Another way to decide between possible explanations is in terms of the consistency of the explanation with observations. In the "grass is wet" example, there are two possible explanations of the grass is wet. It might be that it rained or that the sprinkler was on. Suppose, however, that the agent observes that there are clothes outside on the line and that the clothes are dry. The hypothesis that it rained does not explain why the clothes are dry. In fact, the hypothesis is inconsistent with this observation. This inconsistency eliminates it rained as an explanation.

One way to incorporate the consistency requirement on explanations is with the use of an integrity constraint. Integrity constraints function to rule out inconsistent explanations.

In the "grass is wet" example, let the integrity constraint be

if a thing is dry and the thing is wet, then false.

Now suppose the beliefs are

the clothes outside are dry.
the clothes outside are wet if it rained.

Suppose the hypothesis is

it rained.

Forward reasoning yields

the clothes outside are wet

Forward reasoning with this consequence and the constraint yields

if the clothes outside are dry, then false

Finally, more forward reasoning yields

false

The derivation of false eliminates the hypothesis that it rained as a candidate explanation of the observation that the grass is wet.



There are several points to notice about this example.

One important point to notice is the similarities in the ways that prohibitions and integrity constraints work. In the logic programming/agent model, the agent reasons forward from the items in the plan to consequences to determine if any of these consequences trigger a prohibition. If they do, the agent abandons the plan because the prohibition makes it impossible both to accept the plan and to not do something wrong.
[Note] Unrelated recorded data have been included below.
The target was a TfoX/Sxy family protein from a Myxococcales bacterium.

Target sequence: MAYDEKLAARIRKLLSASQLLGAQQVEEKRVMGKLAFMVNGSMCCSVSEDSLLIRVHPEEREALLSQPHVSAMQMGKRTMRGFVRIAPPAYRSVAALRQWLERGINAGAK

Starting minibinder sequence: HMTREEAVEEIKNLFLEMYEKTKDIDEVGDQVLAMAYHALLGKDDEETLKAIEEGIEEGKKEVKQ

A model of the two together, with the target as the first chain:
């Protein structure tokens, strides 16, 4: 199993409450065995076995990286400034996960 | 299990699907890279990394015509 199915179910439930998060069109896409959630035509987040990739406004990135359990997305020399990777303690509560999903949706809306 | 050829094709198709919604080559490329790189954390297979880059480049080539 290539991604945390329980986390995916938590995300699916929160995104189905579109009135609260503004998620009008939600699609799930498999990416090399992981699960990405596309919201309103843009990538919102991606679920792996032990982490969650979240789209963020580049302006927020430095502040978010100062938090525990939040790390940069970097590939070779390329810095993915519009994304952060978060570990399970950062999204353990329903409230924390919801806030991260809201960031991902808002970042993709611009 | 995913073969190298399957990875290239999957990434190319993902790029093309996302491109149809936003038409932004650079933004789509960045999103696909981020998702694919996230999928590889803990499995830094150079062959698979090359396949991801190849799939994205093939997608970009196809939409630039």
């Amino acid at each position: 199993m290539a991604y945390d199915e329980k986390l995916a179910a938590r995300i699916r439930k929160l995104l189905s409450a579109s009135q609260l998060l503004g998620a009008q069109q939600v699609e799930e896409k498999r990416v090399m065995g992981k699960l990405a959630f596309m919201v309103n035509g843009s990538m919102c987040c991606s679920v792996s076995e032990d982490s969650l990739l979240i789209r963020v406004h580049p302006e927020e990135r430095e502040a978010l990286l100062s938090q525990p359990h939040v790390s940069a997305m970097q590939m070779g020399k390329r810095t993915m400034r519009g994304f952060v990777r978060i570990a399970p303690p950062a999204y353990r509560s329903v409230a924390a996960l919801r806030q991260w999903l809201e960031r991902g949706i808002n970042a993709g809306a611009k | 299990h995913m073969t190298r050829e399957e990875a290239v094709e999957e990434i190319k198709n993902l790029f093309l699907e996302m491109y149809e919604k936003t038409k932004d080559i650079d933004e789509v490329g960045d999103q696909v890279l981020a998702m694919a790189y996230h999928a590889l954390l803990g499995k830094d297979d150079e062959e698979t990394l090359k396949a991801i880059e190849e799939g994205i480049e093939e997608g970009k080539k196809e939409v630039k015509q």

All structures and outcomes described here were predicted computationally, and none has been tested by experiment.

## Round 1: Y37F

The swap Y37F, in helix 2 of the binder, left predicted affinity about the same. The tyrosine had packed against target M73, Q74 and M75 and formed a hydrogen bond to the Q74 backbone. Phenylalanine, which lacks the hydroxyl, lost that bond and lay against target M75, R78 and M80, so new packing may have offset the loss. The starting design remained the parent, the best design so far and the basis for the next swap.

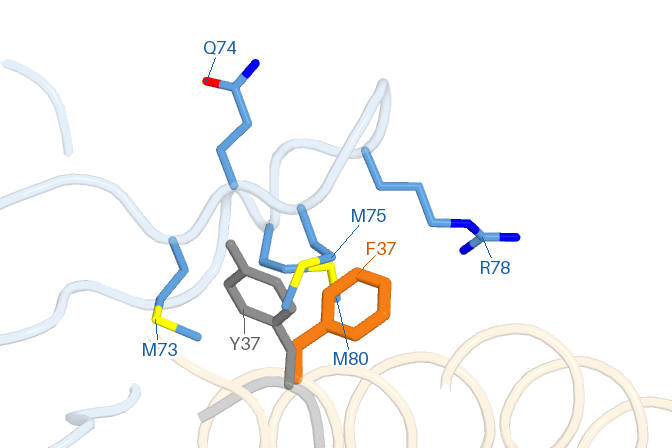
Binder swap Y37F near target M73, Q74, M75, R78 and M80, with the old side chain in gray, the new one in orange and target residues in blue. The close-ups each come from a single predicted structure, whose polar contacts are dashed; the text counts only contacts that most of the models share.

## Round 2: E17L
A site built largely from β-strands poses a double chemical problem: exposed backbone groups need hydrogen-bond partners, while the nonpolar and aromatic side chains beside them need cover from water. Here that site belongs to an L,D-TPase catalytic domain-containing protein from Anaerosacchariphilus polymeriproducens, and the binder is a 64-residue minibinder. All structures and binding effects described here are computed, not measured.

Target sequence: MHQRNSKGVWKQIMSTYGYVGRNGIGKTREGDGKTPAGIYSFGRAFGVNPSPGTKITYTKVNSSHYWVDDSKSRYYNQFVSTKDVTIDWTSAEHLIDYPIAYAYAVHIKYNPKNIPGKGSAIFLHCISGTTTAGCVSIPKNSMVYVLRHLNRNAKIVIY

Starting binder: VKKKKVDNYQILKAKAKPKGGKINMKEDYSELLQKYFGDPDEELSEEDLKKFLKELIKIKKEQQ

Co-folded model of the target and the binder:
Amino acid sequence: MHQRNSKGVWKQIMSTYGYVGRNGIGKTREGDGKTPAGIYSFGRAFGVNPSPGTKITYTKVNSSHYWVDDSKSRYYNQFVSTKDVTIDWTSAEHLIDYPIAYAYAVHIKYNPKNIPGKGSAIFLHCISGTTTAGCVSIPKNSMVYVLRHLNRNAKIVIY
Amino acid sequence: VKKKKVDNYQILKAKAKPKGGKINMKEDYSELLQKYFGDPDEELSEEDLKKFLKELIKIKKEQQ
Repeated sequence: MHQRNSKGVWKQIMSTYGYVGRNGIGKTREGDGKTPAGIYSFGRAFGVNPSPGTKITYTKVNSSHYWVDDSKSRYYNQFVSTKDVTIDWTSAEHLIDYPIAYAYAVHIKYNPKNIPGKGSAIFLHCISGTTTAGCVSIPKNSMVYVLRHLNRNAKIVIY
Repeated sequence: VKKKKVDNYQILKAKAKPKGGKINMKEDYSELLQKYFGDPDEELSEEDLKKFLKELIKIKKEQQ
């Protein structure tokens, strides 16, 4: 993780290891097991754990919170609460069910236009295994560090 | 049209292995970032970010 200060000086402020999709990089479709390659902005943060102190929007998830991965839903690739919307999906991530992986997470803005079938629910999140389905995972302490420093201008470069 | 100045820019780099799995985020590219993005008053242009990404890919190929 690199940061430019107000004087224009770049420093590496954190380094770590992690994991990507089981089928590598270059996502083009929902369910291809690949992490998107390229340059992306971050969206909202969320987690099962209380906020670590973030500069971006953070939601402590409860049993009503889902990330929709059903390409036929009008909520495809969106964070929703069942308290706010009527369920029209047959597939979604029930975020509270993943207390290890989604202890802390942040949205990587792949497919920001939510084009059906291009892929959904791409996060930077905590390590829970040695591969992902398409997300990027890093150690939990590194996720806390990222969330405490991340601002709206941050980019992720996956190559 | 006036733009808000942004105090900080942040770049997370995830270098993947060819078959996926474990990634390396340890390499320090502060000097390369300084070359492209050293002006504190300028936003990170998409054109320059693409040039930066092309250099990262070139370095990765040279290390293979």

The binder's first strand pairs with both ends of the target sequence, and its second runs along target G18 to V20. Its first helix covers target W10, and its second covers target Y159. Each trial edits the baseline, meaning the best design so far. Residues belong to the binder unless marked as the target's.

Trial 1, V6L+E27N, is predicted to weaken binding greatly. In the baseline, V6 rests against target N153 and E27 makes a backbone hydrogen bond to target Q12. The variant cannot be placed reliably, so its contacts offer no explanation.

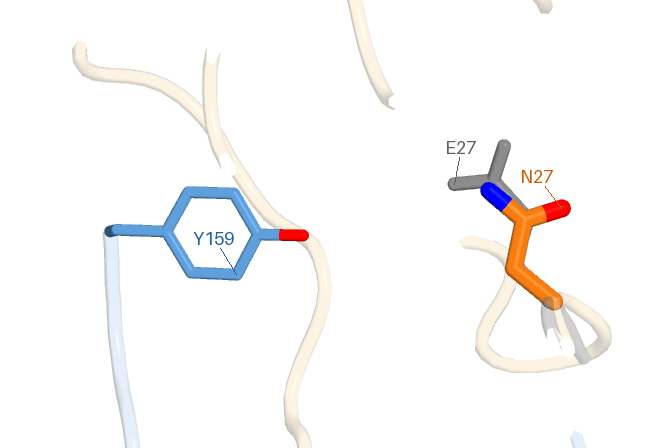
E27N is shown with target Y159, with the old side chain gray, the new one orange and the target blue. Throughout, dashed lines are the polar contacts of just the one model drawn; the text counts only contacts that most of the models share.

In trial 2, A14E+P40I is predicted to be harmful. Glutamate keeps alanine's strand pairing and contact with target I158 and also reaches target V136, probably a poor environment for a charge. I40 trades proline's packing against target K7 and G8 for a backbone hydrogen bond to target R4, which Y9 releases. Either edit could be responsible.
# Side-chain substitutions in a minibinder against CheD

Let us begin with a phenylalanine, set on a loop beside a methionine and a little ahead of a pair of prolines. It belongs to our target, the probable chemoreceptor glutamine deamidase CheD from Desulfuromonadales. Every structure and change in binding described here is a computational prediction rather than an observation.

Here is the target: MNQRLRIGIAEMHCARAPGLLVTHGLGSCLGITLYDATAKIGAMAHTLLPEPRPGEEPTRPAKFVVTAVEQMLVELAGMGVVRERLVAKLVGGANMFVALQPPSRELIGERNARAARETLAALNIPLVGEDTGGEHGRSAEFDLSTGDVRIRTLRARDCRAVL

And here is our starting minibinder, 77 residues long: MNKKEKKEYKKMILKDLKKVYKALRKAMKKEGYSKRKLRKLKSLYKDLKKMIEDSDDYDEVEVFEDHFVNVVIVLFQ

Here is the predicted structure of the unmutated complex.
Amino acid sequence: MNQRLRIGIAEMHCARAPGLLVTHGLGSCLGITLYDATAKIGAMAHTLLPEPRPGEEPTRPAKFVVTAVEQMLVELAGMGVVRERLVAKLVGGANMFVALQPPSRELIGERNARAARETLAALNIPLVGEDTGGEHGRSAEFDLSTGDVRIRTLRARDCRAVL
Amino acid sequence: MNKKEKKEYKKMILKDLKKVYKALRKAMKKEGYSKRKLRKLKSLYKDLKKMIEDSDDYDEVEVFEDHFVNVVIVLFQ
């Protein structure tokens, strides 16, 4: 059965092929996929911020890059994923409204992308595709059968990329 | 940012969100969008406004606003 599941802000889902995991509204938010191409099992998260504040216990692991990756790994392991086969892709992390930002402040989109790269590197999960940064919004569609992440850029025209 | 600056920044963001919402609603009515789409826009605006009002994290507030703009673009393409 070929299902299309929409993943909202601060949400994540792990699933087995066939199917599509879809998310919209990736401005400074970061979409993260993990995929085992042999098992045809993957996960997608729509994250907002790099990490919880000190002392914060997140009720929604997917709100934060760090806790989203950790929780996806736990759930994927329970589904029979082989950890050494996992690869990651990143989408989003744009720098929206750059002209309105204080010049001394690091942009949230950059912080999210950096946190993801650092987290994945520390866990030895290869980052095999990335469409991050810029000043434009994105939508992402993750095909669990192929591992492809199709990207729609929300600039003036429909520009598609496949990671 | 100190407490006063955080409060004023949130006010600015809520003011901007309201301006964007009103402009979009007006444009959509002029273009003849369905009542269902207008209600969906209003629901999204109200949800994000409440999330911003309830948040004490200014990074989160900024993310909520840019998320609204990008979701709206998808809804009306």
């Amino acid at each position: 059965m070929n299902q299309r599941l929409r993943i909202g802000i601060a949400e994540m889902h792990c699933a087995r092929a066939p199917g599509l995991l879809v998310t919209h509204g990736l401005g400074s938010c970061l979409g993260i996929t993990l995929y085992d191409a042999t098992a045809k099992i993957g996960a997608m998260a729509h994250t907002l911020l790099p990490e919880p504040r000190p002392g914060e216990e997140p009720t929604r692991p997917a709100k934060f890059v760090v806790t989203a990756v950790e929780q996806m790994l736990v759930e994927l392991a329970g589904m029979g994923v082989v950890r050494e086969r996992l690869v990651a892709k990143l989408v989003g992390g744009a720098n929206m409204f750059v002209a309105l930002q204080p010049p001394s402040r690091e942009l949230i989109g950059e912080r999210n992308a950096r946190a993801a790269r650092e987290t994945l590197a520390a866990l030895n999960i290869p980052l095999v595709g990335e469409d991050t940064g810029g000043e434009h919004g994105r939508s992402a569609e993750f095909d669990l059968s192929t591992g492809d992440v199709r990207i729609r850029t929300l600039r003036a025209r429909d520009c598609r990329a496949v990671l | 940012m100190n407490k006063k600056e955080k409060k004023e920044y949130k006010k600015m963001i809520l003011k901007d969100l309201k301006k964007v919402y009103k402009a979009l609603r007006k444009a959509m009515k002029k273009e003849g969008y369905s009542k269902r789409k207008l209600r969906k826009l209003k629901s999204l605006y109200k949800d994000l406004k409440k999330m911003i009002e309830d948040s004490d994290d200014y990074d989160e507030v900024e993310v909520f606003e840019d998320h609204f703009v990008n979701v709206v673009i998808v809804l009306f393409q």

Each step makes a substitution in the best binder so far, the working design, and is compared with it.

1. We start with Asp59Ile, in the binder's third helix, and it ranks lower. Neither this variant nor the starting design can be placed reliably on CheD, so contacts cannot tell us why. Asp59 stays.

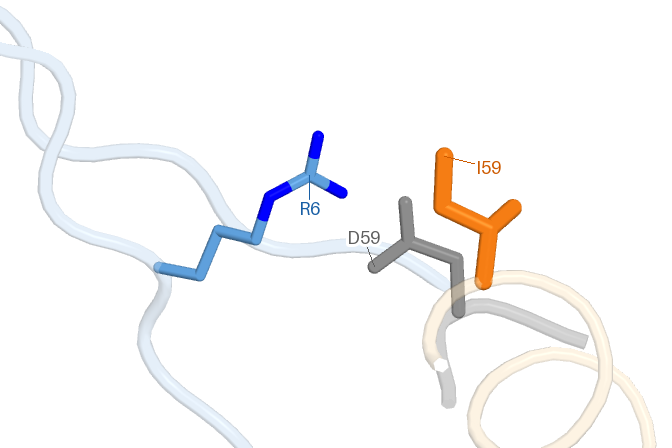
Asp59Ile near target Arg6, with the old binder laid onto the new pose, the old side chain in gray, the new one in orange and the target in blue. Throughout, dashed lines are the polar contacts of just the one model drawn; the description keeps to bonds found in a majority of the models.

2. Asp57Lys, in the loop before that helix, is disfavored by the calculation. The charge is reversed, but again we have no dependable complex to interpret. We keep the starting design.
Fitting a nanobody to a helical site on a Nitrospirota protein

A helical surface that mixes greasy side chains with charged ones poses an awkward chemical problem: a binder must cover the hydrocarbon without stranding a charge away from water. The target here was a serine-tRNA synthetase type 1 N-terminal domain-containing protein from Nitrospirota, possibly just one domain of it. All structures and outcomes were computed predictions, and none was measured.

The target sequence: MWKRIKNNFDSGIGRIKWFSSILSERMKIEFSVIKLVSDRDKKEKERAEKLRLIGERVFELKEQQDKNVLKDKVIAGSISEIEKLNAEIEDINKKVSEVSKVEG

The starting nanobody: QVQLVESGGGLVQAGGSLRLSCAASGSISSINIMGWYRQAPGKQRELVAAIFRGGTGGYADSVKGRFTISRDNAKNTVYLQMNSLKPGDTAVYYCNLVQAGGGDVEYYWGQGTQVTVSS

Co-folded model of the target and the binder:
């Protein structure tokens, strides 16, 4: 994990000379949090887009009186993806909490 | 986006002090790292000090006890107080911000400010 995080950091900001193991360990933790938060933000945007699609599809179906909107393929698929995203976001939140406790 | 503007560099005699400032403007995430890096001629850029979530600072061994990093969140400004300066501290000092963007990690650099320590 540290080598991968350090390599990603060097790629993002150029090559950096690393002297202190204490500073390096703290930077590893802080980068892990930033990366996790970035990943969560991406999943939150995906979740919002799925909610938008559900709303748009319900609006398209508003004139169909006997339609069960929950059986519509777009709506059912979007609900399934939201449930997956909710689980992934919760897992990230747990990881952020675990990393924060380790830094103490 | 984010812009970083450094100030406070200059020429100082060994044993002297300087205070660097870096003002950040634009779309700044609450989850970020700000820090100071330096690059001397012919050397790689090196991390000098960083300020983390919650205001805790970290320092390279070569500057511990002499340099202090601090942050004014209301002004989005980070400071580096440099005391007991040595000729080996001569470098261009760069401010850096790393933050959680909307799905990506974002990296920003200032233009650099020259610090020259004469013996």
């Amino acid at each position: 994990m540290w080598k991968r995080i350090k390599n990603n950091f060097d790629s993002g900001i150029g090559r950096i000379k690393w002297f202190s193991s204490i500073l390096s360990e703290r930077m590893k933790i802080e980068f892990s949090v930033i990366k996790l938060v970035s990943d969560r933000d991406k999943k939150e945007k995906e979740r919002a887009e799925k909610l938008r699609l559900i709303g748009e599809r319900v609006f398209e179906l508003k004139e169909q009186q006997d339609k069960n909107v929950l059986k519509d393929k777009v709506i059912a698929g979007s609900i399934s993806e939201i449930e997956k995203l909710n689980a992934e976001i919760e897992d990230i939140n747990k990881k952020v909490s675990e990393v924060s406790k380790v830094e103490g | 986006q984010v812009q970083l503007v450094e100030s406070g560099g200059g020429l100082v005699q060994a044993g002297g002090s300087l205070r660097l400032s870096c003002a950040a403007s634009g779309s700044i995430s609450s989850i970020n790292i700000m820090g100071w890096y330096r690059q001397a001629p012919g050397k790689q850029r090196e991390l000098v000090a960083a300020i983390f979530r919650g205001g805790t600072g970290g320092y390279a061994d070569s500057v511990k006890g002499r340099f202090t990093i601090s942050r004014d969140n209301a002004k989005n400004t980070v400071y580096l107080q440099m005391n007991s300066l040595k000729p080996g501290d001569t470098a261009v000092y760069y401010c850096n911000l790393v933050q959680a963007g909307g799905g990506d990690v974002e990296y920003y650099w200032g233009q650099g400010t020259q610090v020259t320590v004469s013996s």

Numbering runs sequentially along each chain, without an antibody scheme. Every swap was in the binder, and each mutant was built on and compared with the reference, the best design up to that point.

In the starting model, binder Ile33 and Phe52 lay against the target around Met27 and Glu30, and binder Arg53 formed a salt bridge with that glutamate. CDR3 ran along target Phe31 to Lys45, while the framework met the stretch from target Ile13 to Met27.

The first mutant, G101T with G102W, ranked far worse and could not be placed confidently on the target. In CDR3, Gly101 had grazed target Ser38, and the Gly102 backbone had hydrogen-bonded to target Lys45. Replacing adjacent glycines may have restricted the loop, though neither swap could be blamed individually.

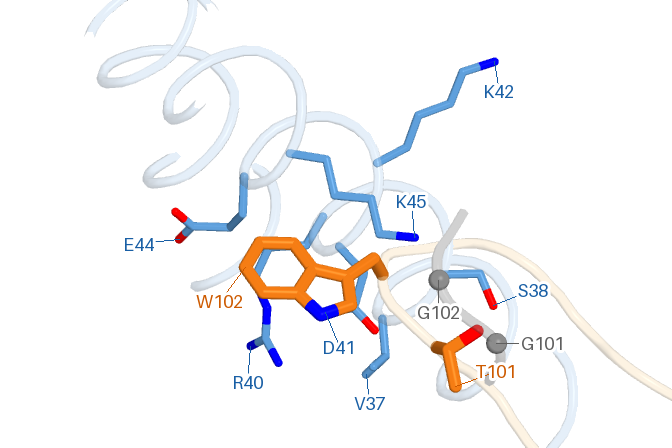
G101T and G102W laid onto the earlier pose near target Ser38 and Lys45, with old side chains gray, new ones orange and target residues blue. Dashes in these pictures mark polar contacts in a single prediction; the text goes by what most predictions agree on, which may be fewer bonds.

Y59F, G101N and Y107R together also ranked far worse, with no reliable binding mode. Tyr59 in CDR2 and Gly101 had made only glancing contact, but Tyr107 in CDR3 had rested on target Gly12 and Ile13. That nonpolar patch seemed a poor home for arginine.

In the "grass is wet" example, the agent reasons forwards from possible explanations to consequences of those explanations. If any of these consequences are inconsistent with what the agent knows, the agent abandons the explanation because the integrity constraint makes it impossible both to accept the explanation and maintain the integrity of his knowledge base.

Another point to notice is that abduction may help with instances of defeasible reasoning that cannot be easily explained in terms of negation-as-failure. Recall the example "looks red." In the example, the subject forms the belief that some object is red because it looks red. It may be that the reasoning in this example is an instance of abduction, although it is not completely clear how this abduction would work in the logic programming/agent model. The beliefs about causal connections might be

it looks red if it is red
it looks red if it is white and has red lights shinning on it

This would lead to two possible explanations. The second possibility is needs to be somehow ruled out before the agent gets new information, but it does not seem that it is ruled out because of a violation of integrity. Instead, it seems that it that it is the less plausible of the two possible explanations in some other way.


Finally, as with every example, it is important to note the ways the algorithm in logic programming/agent model is not completely determinate.